[Records drawn from a dataset]

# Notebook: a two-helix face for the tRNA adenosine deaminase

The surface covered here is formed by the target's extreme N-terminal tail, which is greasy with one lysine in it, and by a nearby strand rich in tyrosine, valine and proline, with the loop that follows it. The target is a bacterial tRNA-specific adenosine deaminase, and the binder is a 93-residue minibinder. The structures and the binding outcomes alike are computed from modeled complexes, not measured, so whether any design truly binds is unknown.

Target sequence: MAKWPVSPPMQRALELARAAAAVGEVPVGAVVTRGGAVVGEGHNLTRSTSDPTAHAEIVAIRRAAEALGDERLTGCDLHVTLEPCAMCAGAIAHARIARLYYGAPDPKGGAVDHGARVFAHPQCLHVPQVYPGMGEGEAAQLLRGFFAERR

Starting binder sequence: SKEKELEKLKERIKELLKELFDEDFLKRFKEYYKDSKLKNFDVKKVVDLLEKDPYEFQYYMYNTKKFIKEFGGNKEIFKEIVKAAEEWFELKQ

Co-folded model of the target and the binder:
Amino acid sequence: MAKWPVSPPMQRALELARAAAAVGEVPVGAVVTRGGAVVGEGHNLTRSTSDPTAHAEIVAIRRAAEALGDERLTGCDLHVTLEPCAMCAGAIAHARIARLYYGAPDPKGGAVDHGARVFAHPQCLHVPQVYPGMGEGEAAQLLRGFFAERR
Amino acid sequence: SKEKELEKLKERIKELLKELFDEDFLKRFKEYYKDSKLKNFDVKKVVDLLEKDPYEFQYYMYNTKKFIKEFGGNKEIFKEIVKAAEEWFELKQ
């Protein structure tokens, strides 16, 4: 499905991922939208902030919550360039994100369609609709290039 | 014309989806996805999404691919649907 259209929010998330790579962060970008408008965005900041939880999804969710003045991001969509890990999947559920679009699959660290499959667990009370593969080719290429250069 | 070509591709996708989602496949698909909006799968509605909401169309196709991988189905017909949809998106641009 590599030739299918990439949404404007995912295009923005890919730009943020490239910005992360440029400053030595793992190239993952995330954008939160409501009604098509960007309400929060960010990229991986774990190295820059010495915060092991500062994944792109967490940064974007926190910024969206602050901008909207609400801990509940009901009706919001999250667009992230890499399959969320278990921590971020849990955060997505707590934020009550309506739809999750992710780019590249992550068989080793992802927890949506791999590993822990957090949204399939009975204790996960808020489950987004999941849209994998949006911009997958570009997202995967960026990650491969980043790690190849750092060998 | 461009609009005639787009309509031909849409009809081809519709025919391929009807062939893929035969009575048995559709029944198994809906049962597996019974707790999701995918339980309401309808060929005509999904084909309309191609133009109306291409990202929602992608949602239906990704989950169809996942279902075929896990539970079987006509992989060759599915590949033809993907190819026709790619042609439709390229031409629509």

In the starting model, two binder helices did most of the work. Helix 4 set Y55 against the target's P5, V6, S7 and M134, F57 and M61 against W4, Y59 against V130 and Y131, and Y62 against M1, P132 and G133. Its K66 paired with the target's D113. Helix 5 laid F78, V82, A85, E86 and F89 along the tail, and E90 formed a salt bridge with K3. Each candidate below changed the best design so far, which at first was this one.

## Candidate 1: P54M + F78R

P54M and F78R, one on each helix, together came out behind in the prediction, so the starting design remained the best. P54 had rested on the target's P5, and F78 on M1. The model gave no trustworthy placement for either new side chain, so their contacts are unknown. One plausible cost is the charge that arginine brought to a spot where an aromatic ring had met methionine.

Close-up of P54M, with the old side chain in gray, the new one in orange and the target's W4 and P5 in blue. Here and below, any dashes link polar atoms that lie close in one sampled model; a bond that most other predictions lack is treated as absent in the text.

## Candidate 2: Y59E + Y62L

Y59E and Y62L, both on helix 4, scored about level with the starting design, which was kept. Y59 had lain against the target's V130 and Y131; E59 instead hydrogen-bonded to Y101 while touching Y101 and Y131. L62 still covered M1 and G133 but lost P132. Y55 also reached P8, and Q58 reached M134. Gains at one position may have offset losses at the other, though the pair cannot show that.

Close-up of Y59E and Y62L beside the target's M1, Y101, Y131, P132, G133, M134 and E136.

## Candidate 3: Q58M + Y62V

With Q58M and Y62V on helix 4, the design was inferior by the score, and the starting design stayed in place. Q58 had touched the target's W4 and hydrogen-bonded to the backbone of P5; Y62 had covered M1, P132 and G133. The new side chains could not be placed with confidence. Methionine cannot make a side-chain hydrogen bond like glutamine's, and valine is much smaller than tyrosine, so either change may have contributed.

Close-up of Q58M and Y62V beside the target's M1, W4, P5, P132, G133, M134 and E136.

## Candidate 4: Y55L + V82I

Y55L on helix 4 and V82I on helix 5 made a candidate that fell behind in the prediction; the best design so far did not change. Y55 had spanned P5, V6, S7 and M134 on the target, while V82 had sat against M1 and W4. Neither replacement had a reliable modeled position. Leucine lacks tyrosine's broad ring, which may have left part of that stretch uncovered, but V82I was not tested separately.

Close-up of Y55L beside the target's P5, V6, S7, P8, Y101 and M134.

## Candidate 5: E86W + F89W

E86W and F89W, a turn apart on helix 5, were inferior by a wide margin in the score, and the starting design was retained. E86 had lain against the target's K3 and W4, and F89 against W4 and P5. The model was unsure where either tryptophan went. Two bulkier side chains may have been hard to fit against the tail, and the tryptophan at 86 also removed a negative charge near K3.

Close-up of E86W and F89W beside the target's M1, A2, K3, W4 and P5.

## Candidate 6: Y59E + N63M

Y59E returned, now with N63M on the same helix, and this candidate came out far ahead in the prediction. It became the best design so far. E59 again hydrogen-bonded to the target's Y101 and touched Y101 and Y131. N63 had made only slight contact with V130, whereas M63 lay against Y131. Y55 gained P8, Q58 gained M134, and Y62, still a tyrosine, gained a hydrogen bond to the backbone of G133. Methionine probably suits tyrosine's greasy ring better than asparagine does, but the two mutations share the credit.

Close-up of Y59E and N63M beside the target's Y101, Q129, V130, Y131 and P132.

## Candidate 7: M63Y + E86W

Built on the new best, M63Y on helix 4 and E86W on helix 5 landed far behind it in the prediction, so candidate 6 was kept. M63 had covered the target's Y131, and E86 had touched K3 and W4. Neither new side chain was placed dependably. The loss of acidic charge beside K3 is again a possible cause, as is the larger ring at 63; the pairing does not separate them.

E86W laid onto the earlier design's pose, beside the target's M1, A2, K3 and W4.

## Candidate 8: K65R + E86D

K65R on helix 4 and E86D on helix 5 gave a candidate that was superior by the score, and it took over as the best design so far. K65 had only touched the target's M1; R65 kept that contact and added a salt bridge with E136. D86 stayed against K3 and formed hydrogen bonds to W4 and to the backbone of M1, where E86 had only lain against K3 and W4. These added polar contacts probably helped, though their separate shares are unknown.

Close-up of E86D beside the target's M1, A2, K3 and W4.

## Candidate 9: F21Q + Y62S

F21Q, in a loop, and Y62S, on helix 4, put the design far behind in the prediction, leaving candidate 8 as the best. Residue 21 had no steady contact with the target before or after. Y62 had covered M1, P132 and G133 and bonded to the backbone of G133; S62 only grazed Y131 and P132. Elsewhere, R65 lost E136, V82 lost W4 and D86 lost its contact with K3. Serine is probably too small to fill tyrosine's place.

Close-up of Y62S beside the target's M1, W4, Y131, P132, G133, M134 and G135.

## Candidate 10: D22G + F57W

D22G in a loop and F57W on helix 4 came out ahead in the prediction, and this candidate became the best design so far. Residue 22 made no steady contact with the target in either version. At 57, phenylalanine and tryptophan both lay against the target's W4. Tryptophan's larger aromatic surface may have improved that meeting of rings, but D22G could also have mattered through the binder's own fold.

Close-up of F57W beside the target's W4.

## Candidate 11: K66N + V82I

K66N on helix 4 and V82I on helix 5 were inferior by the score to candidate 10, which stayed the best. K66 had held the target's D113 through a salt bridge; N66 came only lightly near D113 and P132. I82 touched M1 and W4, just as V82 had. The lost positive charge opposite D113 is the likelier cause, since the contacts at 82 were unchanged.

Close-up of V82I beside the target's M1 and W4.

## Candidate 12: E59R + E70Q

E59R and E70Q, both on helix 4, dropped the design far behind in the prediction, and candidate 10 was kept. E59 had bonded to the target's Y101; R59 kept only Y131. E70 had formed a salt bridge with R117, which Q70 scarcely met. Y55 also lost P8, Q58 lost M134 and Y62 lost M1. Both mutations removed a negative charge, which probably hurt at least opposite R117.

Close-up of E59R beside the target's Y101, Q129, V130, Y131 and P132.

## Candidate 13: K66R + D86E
...
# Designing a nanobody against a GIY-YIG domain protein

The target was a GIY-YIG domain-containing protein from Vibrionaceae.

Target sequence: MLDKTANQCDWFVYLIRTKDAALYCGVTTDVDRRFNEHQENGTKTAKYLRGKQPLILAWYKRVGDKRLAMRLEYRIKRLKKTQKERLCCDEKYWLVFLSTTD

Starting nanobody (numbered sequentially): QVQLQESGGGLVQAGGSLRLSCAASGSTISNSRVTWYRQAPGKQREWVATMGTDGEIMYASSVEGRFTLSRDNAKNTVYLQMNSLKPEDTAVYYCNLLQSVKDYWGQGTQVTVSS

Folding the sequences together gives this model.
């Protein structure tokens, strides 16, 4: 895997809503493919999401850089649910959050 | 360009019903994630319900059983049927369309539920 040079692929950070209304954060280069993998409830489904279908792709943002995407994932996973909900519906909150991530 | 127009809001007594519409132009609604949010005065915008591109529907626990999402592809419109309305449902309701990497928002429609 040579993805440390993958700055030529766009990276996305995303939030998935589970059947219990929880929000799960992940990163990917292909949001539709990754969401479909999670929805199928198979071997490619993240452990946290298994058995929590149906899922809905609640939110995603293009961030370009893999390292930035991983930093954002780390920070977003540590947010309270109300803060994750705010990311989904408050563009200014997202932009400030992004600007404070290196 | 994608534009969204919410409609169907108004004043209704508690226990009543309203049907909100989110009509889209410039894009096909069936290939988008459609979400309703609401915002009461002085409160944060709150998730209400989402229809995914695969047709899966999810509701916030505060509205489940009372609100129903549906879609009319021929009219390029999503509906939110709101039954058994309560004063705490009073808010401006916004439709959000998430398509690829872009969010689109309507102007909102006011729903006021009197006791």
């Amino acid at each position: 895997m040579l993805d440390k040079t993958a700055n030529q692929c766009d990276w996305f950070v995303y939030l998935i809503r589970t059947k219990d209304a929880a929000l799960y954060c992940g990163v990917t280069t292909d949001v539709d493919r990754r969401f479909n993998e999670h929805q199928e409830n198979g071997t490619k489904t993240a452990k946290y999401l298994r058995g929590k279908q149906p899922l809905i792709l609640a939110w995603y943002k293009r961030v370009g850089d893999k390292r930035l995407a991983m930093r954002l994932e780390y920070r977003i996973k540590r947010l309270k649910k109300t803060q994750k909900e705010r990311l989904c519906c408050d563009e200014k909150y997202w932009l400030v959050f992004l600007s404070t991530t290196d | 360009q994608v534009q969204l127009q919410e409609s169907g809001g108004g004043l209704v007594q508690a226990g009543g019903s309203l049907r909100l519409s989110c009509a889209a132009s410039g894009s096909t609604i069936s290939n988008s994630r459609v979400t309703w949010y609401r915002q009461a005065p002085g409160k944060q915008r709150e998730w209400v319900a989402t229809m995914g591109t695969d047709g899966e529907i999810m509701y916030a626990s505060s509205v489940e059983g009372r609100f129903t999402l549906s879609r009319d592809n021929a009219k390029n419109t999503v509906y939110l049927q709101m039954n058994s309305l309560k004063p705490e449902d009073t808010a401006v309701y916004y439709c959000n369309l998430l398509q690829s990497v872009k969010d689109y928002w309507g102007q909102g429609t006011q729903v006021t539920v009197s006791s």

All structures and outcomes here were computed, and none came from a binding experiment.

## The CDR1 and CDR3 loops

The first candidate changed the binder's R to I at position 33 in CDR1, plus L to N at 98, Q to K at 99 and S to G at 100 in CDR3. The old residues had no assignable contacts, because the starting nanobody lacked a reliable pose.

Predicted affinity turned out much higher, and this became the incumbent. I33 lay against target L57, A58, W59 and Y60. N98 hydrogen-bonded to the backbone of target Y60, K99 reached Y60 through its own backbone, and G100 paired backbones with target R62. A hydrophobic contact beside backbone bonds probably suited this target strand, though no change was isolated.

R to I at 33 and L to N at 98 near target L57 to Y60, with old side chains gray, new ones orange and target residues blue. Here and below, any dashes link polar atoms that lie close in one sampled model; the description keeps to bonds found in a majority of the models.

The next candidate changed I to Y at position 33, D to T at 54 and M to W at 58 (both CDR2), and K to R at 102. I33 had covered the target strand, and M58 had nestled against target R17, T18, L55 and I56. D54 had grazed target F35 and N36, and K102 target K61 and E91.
---
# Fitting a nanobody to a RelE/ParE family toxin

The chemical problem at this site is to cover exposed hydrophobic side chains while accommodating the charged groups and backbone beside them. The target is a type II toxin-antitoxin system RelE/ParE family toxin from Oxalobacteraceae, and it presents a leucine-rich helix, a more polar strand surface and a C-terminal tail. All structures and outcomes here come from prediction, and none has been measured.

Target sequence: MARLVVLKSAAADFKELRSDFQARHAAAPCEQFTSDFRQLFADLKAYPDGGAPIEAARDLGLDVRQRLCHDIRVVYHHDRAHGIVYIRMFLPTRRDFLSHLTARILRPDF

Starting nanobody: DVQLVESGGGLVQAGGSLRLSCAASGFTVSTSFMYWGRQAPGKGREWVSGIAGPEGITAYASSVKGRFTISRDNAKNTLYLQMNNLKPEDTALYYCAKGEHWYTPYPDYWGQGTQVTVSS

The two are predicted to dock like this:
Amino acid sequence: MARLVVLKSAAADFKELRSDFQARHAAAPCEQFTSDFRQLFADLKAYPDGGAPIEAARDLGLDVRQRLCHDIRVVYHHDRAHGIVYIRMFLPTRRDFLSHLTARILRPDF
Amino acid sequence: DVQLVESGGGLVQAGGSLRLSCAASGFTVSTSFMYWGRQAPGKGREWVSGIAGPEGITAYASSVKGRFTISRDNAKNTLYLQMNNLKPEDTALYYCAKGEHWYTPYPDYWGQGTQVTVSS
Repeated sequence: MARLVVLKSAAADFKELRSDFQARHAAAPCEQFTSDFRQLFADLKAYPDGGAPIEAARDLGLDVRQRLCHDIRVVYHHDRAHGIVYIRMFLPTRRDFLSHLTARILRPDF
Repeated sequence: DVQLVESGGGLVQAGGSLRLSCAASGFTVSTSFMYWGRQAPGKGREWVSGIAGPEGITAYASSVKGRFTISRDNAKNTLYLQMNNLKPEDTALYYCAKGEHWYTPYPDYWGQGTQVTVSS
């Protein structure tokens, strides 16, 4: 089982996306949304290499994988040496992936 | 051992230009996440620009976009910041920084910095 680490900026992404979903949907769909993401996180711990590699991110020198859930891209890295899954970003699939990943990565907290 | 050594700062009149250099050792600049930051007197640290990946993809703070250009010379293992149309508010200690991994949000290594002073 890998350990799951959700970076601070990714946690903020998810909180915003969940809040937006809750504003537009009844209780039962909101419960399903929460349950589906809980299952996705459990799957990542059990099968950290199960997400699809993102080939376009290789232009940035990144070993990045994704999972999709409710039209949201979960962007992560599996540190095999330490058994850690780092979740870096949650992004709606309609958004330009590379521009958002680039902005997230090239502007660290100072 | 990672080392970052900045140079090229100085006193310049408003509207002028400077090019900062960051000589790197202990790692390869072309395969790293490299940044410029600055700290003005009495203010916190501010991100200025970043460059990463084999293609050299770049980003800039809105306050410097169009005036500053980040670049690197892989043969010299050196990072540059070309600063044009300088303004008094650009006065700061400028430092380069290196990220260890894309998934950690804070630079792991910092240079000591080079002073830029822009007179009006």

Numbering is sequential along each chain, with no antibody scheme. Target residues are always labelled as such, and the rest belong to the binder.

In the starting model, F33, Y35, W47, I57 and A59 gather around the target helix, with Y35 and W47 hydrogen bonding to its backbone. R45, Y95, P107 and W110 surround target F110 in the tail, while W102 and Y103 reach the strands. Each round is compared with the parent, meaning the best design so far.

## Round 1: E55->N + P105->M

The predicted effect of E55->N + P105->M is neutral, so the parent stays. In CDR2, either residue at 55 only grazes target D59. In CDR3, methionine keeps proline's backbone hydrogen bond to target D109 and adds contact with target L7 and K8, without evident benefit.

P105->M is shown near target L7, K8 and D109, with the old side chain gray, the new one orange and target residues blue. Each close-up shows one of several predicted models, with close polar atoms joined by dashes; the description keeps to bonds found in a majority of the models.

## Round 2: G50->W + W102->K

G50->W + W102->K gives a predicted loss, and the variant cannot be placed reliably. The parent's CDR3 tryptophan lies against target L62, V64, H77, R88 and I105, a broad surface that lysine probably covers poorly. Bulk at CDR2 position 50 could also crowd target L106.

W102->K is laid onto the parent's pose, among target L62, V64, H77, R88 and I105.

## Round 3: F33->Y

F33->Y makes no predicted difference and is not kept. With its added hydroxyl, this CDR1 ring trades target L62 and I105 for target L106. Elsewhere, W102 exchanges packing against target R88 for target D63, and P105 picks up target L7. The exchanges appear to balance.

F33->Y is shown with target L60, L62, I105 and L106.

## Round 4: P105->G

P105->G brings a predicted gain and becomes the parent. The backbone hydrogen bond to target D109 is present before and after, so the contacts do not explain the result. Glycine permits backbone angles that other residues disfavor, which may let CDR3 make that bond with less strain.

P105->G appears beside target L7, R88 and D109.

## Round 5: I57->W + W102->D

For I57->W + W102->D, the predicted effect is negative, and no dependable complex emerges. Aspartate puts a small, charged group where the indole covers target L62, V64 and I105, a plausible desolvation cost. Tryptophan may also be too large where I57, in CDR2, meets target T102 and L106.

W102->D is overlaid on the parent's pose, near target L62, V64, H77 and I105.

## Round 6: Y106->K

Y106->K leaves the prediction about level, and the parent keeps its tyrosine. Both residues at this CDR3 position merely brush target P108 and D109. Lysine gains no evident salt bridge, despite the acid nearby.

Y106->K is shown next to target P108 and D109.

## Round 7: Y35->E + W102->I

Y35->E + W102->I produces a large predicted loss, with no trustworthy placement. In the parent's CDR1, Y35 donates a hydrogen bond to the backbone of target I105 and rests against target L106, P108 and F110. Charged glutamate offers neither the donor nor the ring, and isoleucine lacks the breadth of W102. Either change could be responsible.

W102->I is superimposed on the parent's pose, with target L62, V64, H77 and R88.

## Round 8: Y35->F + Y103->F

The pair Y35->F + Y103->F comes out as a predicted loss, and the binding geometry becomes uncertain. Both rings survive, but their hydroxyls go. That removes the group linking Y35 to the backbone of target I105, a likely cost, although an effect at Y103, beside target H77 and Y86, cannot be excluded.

*WORK REQUIRED*
When you reach the line containing "# Notebook: a" in the data above, start copying exactly, and stop after the line containing "The surface covered".

*TASK SOLUTION*
# Notebook: a two-helix face for the tRNA adenosine deaminase

The surface covered here is formed by the target's extreme N-terminal tail, which is greasy with one lysine in it, and by a nearby strand rich in tyrosine, valine and proline, with the loop that follows it. The target is a bacterial tRNA-specific adenosine deaminase, and the binder is a 93-residue minibinder. The structures and the binding outcomes alike are computed from modeled complexes, not measured, so whether any design truly binds is unknown.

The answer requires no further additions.